Because of this relationship it is achieved that the measuring circuit, independent of the supply voltage, only controls the monitoring circuit when the nominal load resistance in the load circuit R _L , which is dependent on the supply voltage, has been reached or exceeded.

With the capacitor 40 , which is connected in parallel with the resistor R _E , a response delay of the monitoring circuit Ü is achieved. For overcurrent or short circuit in the load circuit R _L, the capacitor 40 must be loaded first before a response of the monitoring circuit Ü occurs. Of course, the effect of this capacitor 40 can be changed in a desired direction by suitable wiring with further, preferably series, resistances in the connecting line from the connection point 7 to the monitoring device Ü .

The capacitor 41 , which is connected between the connection points 21 and 2 , serves, for example, for the monitoring circuit U to be triggered with a delay by the measuring circuit M. The charging voltage at this capacitor must reach a certain value before the monitoring circuit Ü is controlled.

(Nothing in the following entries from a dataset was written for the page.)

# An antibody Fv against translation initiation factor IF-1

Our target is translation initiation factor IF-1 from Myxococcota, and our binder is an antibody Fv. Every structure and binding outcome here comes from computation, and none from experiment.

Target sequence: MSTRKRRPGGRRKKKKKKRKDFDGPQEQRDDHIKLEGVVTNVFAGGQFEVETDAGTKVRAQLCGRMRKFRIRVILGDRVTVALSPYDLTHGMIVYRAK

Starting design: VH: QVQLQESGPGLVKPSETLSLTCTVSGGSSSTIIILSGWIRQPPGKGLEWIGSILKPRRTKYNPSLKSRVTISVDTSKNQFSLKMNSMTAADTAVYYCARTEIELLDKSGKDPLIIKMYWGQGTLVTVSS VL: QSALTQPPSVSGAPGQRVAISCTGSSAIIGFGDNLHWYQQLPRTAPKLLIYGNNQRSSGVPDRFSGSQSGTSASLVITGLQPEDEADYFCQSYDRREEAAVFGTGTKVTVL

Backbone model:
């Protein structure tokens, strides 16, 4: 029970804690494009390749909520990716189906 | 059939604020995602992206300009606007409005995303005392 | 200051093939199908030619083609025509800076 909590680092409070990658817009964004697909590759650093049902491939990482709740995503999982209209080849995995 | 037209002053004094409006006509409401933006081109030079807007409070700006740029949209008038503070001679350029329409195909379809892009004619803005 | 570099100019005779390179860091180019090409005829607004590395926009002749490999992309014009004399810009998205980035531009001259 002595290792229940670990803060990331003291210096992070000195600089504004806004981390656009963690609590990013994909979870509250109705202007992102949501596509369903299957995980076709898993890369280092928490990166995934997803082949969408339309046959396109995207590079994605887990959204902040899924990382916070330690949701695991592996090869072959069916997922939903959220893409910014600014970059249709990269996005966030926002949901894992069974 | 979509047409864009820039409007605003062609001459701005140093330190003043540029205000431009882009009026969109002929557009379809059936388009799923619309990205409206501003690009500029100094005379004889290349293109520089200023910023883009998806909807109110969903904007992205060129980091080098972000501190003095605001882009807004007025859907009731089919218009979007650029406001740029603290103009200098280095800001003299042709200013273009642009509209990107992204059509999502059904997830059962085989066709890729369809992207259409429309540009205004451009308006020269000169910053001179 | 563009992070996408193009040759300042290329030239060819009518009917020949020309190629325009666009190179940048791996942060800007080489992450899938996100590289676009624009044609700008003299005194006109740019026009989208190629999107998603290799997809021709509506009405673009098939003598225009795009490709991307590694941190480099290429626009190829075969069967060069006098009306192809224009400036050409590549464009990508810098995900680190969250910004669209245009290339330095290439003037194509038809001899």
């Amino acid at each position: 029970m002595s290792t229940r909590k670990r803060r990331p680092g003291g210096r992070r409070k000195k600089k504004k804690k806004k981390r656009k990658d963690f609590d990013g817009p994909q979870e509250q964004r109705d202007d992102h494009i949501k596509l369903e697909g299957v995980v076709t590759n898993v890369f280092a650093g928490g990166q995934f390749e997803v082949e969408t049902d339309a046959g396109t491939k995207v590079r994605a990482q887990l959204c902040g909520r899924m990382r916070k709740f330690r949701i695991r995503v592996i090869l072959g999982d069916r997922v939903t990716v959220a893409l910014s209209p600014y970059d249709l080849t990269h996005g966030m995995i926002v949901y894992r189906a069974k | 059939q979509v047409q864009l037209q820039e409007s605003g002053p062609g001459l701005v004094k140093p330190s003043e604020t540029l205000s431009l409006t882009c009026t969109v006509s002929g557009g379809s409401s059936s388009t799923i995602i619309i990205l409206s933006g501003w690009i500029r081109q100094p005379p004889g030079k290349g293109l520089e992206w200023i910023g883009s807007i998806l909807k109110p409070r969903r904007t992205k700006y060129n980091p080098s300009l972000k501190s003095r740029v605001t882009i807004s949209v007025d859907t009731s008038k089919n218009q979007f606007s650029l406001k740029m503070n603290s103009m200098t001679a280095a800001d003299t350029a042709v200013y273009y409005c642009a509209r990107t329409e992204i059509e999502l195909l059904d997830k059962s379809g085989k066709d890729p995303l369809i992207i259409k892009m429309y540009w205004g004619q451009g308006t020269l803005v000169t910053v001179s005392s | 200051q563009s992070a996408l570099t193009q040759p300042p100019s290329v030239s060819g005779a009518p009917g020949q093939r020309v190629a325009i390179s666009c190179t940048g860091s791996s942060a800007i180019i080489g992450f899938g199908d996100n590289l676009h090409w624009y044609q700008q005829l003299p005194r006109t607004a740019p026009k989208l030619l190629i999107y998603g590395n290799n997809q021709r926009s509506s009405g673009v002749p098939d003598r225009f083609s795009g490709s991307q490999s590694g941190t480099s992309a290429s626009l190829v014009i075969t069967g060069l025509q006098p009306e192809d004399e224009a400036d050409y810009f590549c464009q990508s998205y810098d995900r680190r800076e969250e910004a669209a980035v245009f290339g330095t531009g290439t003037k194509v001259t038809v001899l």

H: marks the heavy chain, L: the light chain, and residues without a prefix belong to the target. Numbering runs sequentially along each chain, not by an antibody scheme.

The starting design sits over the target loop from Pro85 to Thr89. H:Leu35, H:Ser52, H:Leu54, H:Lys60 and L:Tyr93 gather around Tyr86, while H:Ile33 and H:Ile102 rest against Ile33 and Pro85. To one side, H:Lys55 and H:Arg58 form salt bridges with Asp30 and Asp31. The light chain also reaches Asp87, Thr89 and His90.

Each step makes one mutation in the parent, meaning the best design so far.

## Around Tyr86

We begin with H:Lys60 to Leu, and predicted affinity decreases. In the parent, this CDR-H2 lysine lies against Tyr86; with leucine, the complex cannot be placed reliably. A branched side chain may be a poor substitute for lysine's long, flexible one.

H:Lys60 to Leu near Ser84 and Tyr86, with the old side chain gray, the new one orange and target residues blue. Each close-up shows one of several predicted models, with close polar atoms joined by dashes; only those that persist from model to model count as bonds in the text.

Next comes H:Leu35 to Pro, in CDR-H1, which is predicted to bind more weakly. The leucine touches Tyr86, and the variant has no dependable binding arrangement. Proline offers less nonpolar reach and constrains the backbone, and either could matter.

A series circuit consisting of capacitor 42 , resistor R 4 and R 5 is connected in parallel with the connection points 3 and 4 for the load R _L. The free end of the capacitor 42 is connected to the connection 4 and the free end of the resistor R 5 to the connection point 3 . The connection point of the resistors R 4 and R 5 is connected to the connection point 29 of the measuring circuit M. As long as a voltage change occurs at the load resistor R _L , e.g. B. in that the load resistor R _L, a capacitor is connected in parallel or that the load resistor R _L changes over time due to the current flow, a current flows through the capacitor 42 through the resistors R 4 and R 5 . The voltage drop across resistor R 5 acts on the measuring circuit via connection point 29 in such a way that the measuring circuit cannot control the monitoring circuit when a certain amount of this voltage drop is exceeded, even if the response value at resistor R 1 is exceeded.

Claims (2)

1.Protection circuit for a controllable semiconductor switch against overload and short circuit in a load circuit, with a monitoring circuit measuring the current through the controllable semiconductor switch, which blocks the semiconductor switch to be protected at a predetermined response current that is at least minimally greater than the nominal current in the load circuit a measuring circuit connected to the monitoring circuit, which is supplied with a voltage dependent on the load circuit and a reference voltage and which responds when a predeterminable voltage drop is reached at a load resistor contained in the load circuit and controls the monitoring circuit at least to release the blocking of the controllable semiconductor switch, the semiconductor switch in Series connection to the load circuit is connected to a common supply voltage for the protective circuit and the load circuit and a measuring current flows in the load circuit when the controllable semiconductor switch is blocked, characterized in that net,
that the measuring current is a current flowing through the load resistor (R _L) constant current and the voltage drop thereby produced across the load resistor (R _L) is detected by the measuring circuit (M), and
that the reference voltage supplied to the measuring circuit (M) is proportional to the supply voltage (U) of the protective circuit and the load circuit. 2. Protection circuit according to claim 1, characterized in that the measuring circuit (M) a further, depending on the voltage change (d u / d t) in the load circuit voltage is supplied and that the measuring circuit, the monitoring circuit (Ü) with a view to blocking the controllable semiconductor (T 1 ) controls ineffective as long as the amount of voltage change (d u / d t) in one direction exceeds an adjustable value.